> What is expected
Could you write out the opening lines of the data, word for word, stopping after the line that contains "A model of the"?

> Provided entries
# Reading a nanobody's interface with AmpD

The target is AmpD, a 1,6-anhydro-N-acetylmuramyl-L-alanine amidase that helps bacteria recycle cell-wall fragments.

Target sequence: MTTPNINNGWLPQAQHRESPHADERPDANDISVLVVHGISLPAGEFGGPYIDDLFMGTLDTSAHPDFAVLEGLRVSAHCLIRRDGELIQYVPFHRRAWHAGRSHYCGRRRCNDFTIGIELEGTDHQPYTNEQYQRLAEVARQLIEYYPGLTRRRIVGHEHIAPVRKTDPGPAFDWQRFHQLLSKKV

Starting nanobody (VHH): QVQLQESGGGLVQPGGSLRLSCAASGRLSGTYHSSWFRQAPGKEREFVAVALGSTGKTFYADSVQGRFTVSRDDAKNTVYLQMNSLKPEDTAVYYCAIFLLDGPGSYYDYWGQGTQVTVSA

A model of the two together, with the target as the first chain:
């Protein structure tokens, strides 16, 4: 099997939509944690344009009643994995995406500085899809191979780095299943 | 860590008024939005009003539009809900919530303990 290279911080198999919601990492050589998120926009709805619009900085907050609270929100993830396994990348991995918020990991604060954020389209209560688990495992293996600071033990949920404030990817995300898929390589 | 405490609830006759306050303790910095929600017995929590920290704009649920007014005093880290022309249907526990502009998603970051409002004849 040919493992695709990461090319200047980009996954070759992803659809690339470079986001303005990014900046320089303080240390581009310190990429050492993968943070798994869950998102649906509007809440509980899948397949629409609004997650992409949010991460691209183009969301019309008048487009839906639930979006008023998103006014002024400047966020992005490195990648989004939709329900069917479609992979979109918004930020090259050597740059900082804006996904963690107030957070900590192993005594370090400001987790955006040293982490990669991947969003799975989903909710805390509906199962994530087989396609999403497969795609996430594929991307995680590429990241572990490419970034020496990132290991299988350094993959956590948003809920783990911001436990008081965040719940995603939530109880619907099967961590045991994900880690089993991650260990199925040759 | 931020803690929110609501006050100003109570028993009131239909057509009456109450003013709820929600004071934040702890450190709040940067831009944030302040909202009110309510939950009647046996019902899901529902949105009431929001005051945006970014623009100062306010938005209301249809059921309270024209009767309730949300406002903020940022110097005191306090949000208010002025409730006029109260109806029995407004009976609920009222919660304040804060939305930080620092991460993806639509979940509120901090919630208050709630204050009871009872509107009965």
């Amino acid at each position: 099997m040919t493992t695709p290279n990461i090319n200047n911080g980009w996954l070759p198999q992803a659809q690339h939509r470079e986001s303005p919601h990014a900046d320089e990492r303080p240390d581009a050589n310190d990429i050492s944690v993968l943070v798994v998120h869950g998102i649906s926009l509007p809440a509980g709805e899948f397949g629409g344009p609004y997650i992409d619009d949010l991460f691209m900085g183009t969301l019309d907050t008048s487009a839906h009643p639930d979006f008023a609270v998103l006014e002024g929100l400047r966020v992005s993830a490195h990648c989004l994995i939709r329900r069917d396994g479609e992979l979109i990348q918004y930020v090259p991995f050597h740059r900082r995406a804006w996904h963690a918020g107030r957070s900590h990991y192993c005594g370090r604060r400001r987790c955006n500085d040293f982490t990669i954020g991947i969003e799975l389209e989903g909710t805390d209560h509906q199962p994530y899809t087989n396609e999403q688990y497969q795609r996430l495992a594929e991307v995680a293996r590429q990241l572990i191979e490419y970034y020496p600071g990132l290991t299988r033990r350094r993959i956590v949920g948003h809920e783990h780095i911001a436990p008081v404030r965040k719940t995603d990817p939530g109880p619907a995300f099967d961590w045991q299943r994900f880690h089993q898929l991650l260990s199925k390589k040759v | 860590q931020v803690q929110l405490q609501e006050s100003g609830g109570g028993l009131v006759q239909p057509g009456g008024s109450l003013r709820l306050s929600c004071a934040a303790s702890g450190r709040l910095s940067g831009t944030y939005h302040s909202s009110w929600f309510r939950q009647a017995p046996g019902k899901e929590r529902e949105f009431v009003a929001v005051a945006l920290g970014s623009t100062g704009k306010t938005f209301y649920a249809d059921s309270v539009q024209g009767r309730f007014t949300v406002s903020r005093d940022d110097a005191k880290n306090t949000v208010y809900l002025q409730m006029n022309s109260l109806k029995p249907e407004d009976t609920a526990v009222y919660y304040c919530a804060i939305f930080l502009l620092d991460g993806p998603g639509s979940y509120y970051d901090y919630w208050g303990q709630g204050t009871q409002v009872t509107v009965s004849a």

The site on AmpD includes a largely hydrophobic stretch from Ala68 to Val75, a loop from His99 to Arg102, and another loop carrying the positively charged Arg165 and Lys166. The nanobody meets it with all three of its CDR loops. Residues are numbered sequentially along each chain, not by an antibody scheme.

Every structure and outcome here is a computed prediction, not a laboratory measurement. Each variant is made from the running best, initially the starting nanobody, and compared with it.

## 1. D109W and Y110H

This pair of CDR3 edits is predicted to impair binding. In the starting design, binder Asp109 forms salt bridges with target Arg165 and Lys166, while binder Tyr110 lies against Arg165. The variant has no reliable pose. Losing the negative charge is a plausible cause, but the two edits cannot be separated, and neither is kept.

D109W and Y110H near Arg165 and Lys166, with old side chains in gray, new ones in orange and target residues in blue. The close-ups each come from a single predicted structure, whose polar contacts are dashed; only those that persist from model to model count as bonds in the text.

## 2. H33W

> Response box
# Reading a nanobody's interface with AmpD

The target is AmpD, a 1,6-anhydro-N-acetylmuramyl-L-alanine amidase that helps bacteria recycle cell-wall fragments.

Target sequence: MTTPNINNGWLPQAQHRESPHADERPDANDISVLVVHGISLPAGEFGGPYIDDLFMGTLDTSAHPDFAVLEGLRVSAHCLIRRDGELIQYVPFHRRAWHAGRSHYCGRRRCNDFTIGIELEGTDHQPYTNEQYQRLAEVARQLIEYYPGLTRRRIVGHEHIAPVRKTDPGPAFDWQRFHQLLSKKV

Starting nanobody (VHH): QVQLQESGGGLVQPGGSLRLSCAASGRLSGTYHSSWFRQAPGKEREFVAVALGSTGKTFYADSVQGRFTVSRDDAKNTVYLQMNSLKPEDTAVYYCAIFLLDGPGSYYDYWGQGTQVTVSA

A model of the two together, with the target as the first chain:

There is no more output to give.